Gaffes are nothing new for the Vice President.
Call it the “gaffe hat trick,” the “gaffe triple crown,” or maybe just a rough few days. But any way you slice it, Vice President Joe Biden has managed to put his foot in his mouth three time this week.
Most recently, speaking at a Democratic women event in Washington on Friday, Biden favorably referenced disgraced former Sen. Bob Packwood, who resigned following allegations of sexual assault from over 10 women.While making a point about how far to the right the modern Republican party has moved, according to Time, the Vice President invoked “guys like Mack Mathias and [Bob] Packwood and many others. It wasn’t Democrats alone.”
And that awkward moment was only the latest.
On Tuesday, Biden first caused a stir when he referred to lenders of bad loans to people in the military as “Shylocks,” earning a rebuke from the Anti-Defamation League. Biden quickly walked back his comments. “It was a poor choice of words,” he said, according to the Washington Post.

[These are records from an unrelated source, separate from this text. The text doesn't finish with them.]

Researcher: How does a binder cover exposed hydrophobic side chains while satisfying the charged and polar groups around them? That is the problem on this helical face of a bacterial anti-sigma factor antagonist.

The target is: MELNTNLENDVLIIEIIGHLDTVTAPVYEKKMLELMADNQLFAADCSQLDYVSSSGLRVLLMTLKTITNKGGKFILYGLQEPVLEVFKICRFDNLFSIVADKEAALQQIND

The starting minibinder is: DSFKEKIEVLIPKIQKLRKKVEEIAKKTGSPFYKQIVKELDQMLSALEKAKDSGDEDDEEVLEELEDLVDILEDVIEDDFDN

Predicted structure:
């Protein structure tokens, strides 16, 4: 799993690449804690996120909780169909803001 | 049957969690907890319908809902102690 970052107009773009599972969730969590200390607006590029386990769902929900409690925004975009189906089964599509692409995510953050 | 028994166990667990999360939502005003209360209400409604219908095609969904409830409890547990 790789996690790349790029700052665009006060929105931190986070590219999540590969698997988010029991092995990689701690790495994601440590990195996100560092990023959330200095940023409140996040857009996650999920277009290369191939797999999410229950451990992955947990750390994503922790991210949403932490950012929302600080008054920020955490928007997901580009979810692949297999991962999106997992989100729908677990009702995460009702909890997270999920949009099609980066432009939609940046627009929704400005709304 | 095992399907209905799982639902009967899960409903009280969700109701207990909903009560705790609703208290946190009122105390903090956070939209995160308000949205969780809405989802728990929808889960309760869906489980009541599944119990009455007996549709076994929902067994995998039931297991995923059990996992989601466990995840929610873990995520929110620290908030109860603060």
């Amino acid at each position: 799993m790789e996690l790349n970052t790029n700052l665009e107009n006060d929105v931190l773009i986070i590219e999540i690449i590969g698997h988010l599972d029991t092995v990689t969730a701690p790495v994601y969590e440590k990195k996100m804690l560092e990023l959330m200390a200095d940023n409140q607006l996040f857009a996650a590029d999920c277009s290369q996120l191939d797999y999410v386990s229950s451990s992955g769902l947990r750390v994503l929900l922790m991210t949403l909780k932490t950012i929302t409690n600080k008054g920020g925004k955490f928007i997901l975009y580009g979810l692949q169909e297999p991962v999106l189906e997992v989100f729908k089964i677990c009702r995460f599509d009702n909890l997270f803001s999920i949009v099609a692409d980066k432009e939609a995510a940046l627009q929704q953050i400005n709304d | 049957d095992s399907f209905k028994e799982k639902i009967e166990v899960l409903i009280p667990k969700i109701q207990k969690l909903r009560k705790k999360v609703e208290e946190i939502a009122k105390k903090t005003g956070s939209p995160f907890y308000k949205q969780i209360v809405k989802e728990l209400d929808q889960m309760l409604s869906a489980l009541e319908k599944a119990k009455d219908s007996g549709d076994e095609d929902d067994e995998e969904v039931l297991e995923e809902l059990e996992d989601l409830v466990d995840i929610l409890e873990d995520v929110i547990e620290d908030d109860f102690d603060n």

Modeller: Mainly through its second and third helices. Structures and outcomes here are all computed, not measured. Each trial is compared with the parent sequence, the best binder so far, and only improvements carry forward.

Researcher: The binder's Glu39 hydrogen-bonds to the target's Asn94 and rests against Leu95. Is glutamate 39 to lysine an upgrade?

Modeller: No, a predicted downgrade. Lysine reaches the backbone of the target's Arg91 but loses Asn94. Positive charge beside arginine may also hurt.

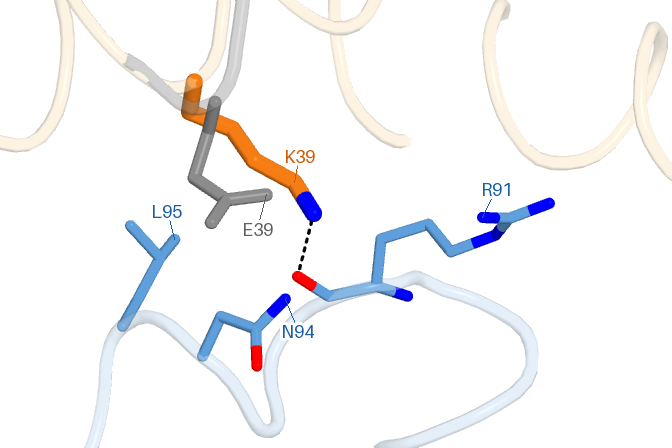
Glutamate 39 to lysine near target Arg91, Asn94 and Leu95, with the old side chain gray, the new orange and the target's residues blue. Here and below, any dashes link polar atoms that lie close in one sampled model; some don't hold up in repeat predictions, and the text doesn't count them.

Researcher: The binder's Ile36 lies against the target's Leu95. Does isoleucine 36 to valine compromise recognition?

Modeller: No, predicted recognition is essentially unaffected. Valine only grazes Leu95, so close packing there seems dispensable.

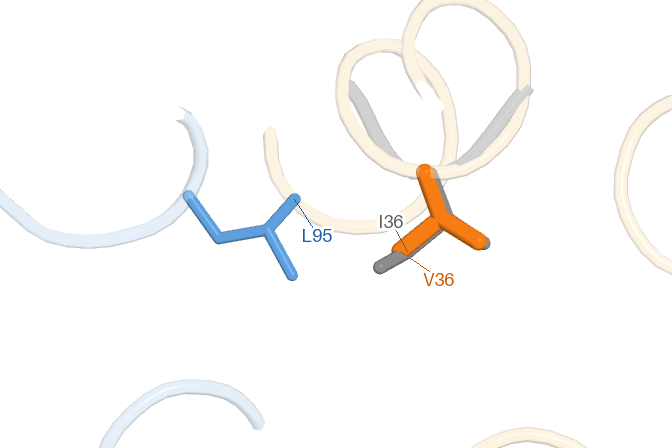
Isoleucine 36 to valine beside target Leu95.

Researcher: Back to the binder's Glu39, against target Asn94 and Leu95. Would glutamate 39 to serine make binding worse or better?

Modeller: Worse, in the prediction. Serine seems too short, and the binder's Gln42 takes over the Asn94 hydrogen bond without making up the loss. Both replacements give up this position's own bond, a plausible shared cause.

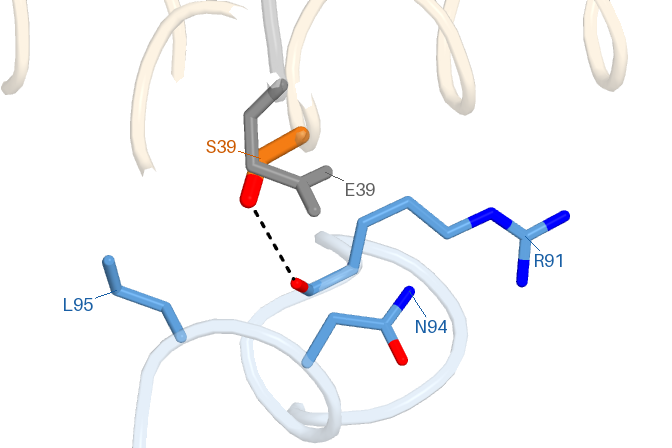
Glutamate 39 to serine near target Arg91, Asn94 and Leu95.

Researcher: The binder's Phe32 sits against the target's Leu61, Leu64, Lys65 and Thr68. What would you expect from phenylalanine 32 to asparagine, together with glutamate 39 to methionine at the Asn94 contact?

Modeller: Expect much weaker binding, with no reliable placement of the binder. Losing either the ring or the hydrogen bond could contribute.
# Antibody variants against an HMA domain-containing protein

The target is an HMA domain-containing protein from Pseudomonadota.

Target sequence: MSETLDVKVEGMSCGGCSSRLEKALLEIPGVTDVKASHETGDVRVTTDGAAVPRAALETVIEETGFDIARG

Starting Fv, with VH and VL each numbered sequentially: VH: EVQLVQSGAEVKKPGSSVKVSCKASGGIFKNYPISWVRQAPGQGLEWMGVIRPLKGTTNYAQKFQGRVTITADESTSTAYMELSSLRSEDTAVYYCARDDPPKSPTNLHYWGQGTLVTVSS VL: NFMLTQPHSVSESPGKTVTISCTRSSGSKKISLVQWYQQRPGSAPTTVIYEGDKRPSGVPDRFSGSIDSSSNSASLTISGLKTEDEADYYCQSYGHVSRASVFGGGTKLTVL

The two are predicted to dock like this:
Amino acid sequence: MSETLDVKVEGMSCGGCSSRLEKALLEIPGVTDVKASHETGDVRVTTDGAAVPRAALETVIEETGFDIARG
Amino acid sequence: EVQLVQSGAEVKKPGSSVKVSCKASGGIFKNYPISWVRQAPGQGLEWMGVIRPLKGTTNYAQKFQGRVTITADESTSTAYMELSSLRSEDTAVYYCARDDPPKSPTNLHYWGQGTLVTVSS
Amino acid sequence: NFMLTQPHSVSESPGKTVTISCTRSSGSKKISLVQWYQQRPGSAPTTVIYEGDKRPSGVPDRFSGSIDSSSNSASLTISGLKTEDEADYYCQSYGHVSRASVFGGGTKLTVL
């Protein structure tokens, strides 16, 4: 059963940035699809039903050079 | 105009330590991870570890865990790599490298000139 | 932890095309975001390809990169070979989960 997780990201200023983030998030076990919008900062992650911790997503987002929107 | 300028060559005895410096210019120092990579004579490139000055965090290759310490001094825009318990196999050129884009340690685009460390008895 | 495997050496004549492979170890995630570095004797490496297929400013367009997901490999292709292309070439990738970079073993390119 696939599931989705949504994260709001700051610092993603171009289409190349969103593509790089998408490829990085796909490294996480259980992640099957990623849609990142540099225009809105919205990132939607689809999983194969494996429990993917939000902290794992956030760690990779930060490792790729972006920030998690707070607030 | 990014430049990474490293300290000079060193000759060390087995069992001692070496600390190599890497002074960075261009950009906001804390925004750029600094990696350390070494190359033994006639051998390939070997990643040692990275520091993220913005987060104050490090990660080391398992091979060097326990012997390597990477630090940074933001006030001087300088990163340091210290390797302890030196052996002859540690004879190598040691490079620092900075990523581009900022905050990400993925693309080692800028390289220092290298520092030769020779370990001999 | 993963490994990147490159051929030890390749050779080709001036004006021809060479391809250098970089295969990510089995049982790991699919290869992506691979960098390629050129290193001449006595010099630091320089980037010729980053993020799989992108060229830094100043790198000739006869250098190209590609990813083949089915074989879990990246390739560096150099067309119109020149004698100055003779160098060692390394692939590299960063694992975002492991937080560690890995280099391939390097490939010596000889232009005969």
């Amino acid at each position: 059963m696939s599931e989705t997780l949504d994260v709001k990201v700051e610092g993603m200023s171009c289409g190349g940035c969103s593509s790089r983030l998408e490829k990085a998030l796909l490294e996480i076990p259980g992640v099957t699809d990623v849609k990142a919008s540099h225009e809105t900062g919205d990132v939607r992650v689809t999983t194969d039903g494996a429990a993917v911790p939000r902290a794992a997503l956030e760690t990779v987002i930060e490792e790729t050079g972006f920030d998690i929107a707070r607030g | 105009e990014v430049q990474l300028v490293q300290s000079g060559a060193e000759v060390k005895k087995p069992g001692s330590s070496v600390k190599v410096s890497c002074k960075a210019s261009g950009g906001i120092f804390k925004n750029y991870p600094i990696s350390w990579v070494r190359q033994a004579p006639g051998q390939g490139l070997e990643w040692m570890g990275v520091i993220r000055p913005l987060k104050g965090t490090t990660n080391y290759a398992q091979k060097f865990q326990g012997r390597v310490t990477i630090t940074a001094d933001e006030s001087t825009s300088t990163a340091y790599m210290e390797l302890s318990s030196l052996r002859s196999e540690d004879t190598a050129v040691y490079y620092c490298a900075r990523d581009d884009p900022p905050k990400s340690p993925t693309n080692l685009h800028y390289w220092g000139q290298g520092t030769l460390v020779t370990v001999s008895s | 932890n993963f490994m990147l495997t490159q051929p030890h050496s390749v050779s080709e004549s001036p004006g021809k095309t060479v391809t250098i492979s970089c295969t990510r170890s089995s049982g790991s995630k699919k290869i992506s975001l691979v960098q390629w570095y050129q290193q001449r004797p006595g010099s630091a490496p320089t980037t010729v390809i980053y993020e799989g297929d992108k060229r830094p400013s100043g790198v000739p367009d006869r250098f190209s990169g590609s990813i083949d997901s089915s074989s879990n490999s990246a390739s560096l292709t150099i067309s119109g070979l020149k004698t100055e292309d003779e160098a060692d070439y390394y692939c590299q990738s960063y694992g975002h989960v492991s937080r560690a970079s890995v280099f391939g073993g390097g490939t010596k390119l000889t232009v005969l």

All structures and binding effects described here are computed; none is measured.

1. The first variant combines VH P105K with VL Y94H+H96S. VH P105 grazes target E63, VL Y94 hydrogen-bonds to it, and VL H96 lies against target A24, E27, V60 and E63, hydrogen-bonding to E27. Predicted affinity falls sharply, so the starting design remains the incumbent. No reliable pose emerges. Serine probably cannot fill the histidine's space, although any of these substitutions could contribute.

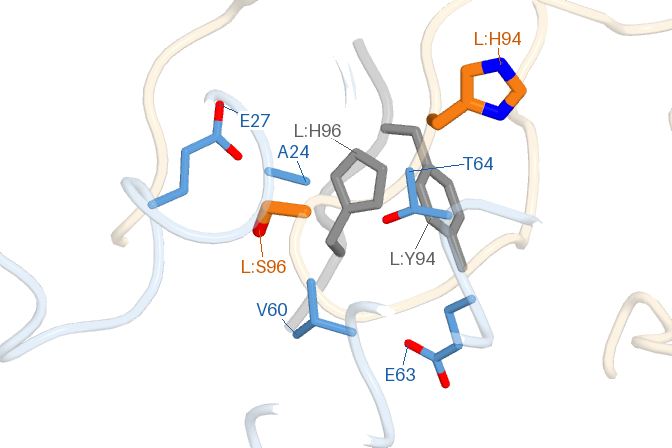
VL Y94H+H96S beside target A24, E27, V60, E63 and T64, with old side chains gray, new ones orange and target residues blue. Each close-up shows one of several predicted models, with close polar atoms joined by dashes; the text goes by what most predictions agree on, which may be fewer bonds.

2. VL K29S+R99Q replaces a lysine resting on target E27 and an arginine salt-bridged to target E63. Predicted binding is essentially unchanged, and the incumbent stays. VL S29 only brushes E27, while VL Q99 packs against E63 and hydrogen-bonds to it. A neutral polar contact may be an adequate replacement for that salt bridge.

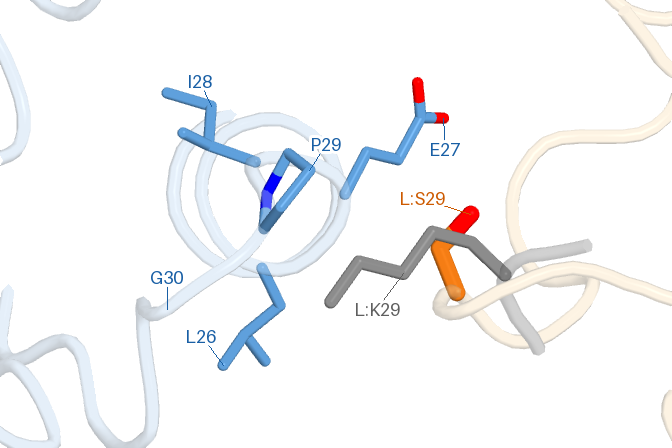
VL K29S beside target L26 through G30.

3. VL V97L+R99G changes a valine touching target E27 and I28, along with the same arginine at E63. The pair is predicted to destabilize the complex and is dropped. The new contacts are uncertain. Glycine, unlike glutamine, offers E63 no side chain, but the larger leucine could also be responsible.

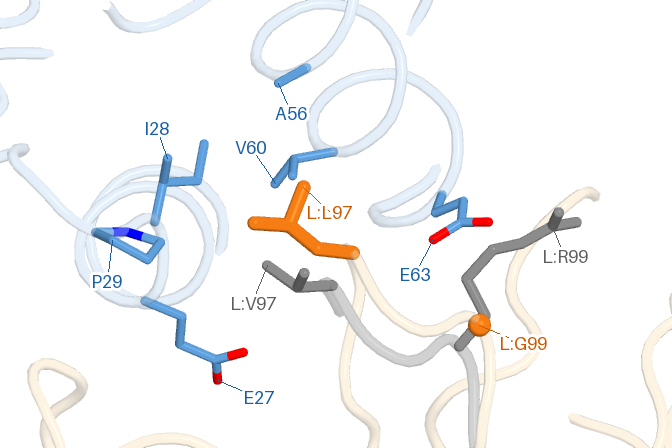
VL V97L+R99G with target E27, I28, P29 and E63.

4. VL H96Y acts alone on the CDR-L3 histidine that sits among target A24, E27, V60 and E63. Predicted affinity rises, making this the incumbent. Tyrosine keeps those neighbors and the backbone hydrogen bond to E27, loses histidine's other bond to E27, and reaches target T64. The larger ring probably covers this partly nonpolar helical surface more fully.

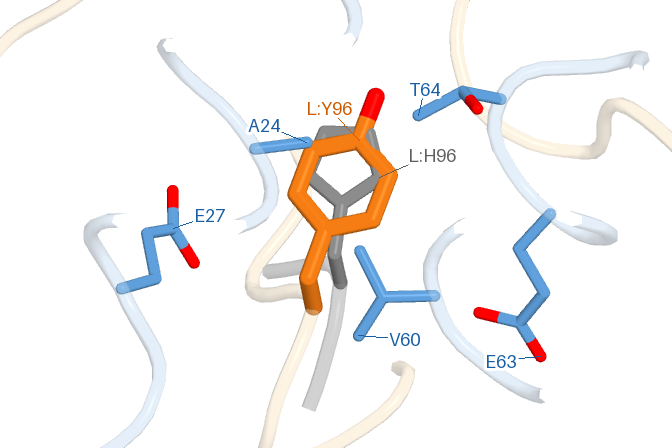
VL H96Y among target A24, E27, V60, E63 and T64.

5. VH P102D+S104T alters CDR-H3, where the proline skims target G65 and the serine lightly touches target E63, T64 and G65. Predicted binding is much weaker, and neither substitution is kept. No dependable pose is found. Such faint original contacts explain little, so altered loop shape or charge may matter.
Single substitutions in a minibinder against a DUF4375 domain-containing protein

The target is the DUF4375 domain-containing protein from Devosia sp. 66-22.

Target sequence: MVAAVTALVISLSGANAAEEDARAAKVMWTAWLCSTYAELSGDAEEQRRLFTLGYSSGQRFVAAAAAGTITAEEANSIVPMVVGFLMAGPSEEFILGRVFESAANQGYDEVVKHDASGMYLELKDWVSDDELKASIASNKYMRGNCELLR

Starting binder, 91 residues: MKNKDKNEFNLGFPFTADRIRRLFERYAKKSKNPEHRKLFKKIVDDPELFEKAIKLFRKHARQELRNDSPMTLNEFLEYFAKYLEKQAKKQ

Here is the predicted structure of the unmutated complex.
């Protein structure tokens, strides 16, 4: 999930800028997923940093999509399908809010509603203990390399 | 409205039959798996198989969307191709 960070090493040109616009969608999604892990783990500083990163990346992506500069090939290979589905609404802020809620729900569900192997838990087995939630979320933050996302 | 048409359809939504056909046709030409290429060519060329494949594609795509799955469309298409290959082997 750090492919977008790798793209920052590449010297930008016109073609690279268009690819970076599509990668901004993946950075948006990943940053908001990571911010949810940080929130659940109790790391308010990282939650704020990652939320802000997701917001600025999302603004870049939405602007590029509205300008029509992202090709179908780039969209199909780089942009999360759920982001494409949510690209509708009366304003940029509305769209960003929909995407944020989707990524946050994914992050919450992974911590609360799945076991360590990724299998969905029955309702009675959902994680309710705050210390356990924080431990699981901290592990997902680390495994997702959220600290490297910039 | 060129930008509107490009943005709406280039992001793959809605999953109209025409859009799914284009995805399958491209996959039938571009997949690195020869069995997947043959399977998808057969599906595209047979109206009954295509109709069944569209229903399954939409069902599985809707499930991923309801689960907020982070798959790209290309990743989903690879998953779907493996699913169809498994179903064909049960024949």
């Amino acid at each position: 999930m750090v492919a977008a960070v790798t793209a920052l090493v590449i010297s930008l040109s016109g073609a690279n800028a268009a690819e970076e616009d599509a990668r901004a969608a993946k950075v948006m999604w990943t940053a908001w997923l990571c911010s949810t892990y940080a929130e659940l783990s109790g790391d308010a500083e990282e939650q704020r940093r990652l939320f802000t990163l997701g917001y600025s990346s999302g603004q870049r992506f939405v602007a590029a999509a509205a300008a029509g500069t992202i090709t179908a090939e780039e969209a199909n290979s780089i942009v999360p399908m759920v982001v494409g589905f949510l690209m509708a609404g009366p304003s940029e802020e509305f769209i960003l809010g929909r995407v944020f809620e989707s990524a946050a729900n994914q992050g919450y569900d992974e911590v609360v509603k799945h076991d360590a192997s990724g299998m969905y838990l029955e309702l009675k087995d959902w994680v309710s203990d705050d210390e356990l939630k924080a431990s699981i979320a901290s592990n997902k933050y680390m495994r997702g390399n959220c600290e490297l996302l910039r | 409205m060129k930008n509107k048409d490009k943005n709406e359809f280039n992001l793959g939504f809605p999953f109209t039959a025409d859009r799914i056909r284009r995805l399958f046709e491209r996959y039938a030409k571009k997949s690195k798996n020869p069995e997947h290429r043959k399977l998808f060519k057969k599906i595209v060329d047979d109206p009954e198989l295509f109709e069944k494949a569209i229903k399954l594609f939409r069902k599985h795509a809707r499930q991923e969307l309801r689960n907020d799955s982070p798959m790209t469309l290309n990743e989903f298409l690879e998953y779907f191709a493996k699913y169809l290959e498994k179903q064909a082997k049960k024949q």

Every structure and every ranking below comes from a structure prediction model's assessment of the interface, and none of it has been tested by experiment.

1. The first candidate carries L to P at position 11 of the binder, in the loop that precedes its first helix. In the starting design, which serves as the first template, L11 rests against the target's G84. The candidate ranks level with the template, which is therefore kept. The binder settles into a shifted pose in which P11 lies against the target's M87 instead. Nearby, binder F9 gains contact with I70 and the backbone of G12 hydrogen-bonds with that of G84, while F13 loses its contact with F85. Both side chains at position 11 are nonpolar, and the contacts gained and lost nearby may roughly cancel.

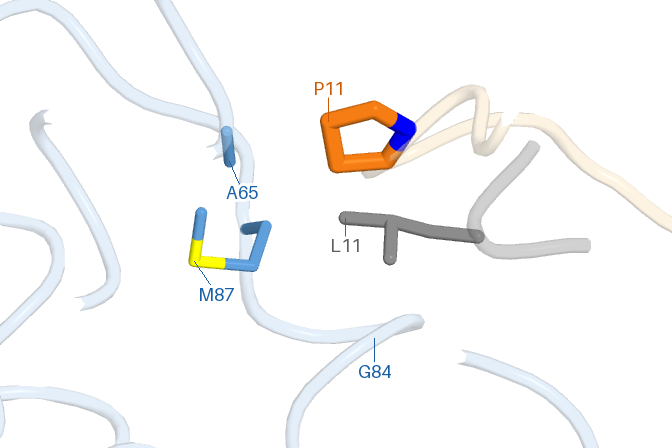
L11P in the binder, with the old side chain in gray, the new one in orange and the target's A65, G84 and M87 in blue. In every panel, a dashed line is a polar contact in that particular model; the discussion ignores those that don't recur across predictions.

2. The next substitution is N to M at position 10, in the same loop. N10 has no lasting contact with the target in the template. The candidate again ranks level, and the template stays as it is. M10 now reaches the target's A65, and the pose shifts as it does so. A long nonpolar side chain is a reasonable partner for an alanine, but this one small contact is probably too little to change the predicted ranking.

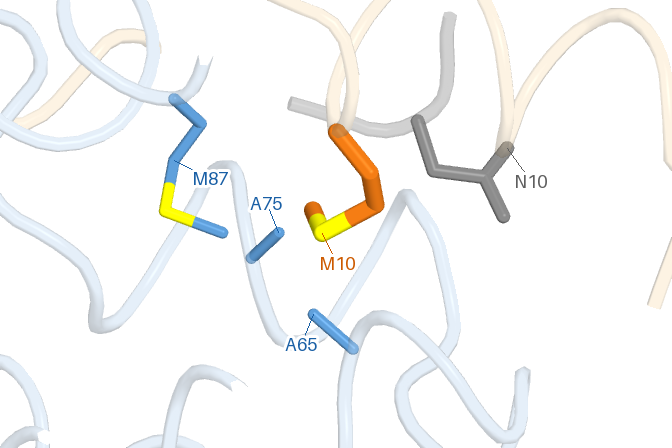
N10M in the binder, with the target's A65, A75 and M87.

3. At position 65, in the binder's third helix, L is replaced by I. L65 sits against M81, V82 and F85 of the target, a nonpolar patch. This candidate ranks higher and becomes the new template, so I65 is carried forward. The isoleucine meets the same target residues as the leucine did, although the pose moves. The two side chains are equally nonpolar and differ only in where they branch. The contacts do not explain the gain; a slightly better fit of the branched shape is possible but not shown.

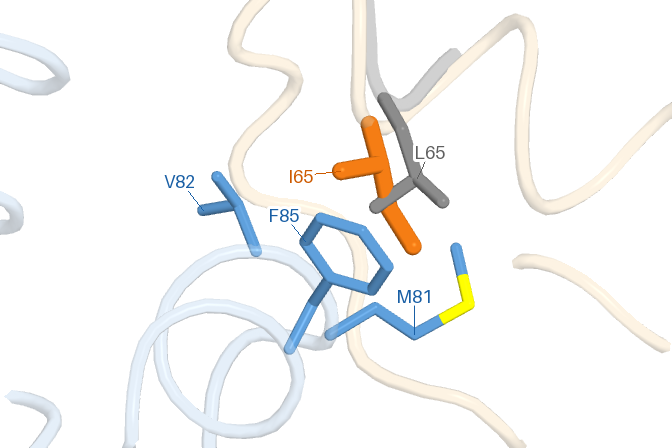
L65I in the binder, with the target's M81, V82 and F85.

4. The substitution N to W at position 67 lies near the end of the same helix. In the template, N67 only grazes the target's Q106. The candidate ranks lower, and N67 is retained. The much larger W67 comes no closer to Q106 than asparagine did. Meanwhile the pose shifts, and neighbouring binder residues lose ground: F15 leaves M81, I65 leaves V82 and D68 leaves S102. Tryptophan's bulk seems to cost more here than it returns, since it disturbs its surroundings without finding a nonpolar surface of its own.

The very next day, the Vice President found himself in trouble again. He called foreign policy expert Lee Kuan Yew “the wisest man in the Orient.”
Republicans were quick to pounce on Biden’s use of “orient.”
“Vice President Joe Biden’s insensitive remarks are offensive to both Asian-Americans and our Asian allies abroad,” Ninio Fetalvo, the Republican National Committee Asian American and Pacific Islander spokesman, told the Post in a statement.
Gaffes are nothing new for Biden. But these three in such quick succession demonstrate why “Vice President” may be the highest office he can aspire too.